• [Exercise]:
Repeat every line of the data exactly, but not the pictures.

• [Records provided]:

***

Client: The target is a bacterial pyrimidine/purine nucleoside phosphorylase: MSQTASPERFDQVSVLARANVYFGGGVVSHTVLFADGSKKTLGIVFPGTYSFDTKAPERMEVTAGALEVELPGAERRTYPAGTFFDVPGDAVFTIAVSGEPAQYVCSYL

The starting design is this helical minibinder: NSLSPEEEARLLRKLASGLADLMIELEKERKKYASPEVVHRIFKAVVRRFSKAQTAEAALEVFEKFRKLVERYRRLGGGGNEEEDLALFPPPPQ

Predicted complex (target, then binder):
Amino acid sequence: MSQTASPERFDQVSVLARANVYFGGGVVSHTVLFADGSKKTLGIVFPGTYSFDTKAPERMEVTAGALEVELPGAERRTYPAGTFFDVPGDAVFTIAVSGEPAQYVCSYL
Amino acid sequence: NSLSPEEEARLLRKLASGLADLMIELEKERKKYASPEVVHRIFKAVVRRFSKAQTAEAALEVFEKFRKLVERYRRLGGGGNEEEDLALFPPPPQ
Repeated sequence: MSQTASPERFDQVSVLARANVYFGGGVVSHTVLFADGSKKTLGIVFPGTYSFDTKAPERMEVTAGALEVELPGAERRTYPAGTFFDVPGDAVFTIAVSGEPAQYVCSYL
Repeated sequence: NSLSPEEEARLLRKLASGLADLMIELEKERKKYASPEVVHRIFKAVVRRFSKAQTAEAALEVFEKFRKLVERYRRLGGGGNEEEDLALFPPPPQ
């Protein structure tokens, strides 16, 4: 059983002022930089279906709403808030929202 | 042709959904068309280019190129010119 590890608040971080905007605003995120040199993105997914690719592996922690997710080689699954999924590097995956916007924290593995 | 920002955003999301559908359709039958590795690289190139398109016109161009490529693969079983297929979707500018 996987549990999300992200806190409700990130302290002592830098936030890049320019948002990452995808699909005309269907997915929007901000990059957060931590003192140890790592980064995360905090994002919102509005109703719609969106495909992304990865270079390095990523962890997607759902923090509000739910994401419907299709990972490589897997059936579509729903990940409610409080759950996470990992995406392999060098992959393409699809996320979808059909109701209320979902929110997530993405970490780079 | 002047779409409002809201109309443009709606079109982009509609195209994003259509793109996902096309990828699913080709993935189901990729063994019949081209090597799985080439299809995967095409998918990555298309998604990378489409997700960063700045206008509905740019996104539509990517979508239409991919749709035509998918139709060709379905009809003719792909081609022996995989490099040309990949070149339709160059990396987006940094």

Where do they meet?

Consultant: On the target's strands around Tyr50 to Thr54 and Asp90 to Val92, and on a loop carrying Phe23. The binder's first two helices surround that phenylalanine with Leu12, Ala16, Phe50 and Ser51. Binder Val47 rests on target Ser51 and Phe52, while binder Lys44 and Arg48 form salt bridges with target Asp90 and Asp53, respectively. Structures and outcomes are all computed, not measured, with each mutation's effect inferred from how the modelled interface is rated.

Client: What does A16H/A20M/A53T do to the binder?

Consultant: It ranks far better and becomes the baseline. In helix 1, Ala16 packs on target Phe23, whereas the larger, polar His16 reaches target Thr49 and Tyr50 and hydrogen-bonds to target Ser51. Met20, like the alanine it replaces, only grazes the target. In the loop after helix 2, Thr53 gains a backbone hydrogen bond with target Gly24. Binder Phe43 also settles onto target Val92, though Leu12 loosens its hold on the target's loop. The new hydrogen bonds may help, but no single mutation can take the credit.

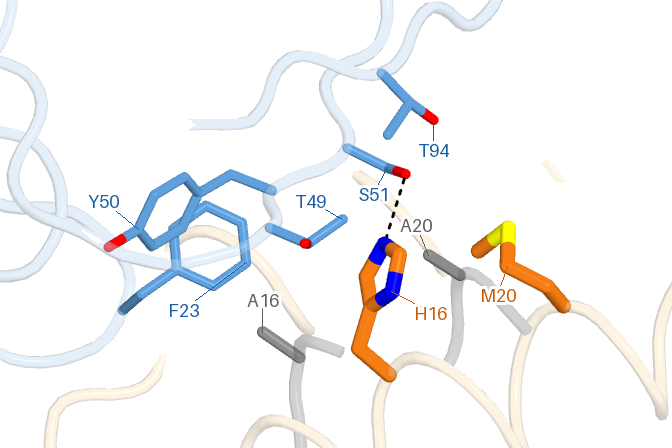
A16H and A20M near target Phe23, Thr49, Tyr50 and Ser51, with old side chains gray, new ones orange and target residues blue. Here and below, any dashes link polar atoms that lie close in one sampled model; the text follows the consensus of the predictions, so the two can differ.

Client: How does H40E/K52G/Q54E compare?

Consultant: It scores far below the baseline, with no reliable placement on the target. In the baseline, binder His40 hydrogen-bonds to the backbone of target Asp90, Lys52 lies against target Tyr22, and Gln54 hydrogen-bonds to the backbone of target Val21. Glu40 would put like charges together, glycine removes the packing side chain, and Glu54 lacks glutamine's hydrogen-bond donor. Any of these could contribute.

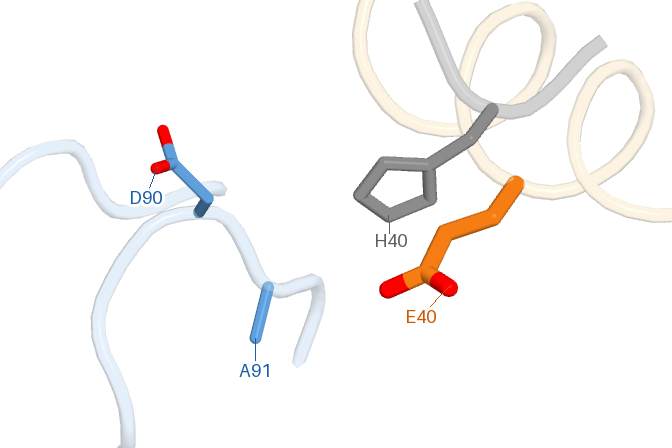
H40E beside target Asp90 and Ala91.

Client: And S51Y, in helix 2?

***

• [Your response]:
Client: The target is a bacterial pyrimidine/purine nucleoside phosphorylase: MSQTASPERFDQVSVLARANVYFGGGVVSHTVLFADGSKKTLGIVFPGTYSFDTKAPERMEVTAGALEVELPGAERRTYPAGTFFDVPGDAVFTIAVSGEPAQYVCSYL

The starting design is this helical minibinder: NSLSPEEEARLLRKLASGLADLMIELEKERKKYASPEVVHRIFKAVVRRFSKAQTAEAALEVFEKFRKLVERYRRLGGGGNEEEDLALFPPPPQ

Predicted complex (target, then binder):
Amino acid sequence: MSQTASPERFDQVSVLARANVYFGGGVVSHTVLFADGSKKTLGIVFPGTYSFDTKAPERMEVTAGALEVELPGAERRTYPAGTFFDVPGDAVFTIAVSGEPAQYVCSYL
Amino acid sequence: NSLSPEEEARLLRKLASGLADLMIELEKERKKYASPEVVHRIFKAVVRRFSKAQTAEAALEVFEKFRKLVERYRRLGGGGNEEEDLALFPPPPQ
Repeated sequence: MSQTASPERFDQVSVLARANVYFGGGVVSHTVLFADGSKKTLGIVFPGTYSFDTKAPERMEVTAGALEVELPGAERRTYPAGTFFDVPGDAVFTIAVSGEPAQYVCSYL
Repeated sequence: NSLSPEEEARLLRKLASGLADLMIELEKERKKYASPEVVHRIFKAVVRRFSKAQTAEAALEVFEKFRKLVERYRRLGGGGNEEEDLALFPPPPQ
């Protein structure tokens, strides 16, 4: 059983002022930089279906709403808030929202 | 042709959904068309280019190129010119 590890608040971080905007605003995120040199993105997914690719592996922690997710080689699954999924590097995956916007924290593995 | 920002955003999301559908359709039958590795690289190139398109016109161009490529693969079983297929979707500018 996987549990999300992200806190409700990130302290002592830098936030890049320019948002990452995808699909005309269907997915929007901000990059957060931590003192140890790592980064995360905090994002919102509005109703719609969106495909992304990865270079390095990523962890997607759902923090509000739910994401419907299709990972490589897997059936579509729903990940409610409080759950996470990992995406392999060098992959393409699809996320979808059909109701209320979902929110997530993405970490780079 | 002047779409409002809201109309443009709606079109982009509609195209994003259509793109996902096309990828699913080709993935189901990729063994019949081209090597799985080439299809995967095409998918990555298309998604990378489409997700960063700045206008509905740019996104539509990517979508239409991919749709035509998918139709060709379905009809003719792909081609022996995989490099040309990949070149339709160059990396987006940094």

Where do they meet?

Consultant: On the target's strands around Tyr50 to Thr54 and Asp90 to Val92, and on a loop carrying Phe23. The binder's first two helices surround that phenylalanine with Leu12, Ala16, Phe50 and Ser51. Binder Val47 rests on target Ser51 and Phe52, while binder Lys44 and Arg48 form salt bridges with target Asp90 and Asp53, respectively. Structures and outcomes are all computed, not measured, with each mutation's effect inferred from how the modelled interface is rated.

Client: What does A16H/A20M/A53T do to the binder?

Consultant: It ranks far better and becomes the baseline. In helix 1, Ala16 packs on target Phe23, whereas the larger, polar His16 reaches target Thr49 and Tyr50 and hydrogen-bonds to target Ser51. Met20, like the alanine it replaces, only grazes the target. In the loop after helix 2, Thr53 gains a backbone hydrogen bond with target Gly24. Binder Phe43 also settles onto target Val92, though Leu12 loosens its hold on the target's loop. The new hydrogen bonds may help, but no single mutation can take the credit.

A16H and A20M near target Phe23, Thr49, Tyr50 and Ser51, with old side chains gray, new ones orange and target residues blue. Here and below, any dashes link polar atoms that lie close in one sampled model; the text follows the consensus of the predictions, so the two can differ.

Client: How does H40E/K52G/Q54E compare?

Consultant: It scores far below the baseline, with no reliable placement on the target. In the baseline, binder His40 hydrogen-bonds to the backbone of target Asp90, Lys52 lies against target Tyr22, and Gln54 hydrogen-bonds to the backbone of target Val21. Glu40 would put like charges together, glycine removes the packing side chain, and Glu54 lacks glutamine's hydrogen-bond donor. Any of these could contribute.

H40E beside target Asp90 and Ala91.

Client: And S51Y, in helix 2?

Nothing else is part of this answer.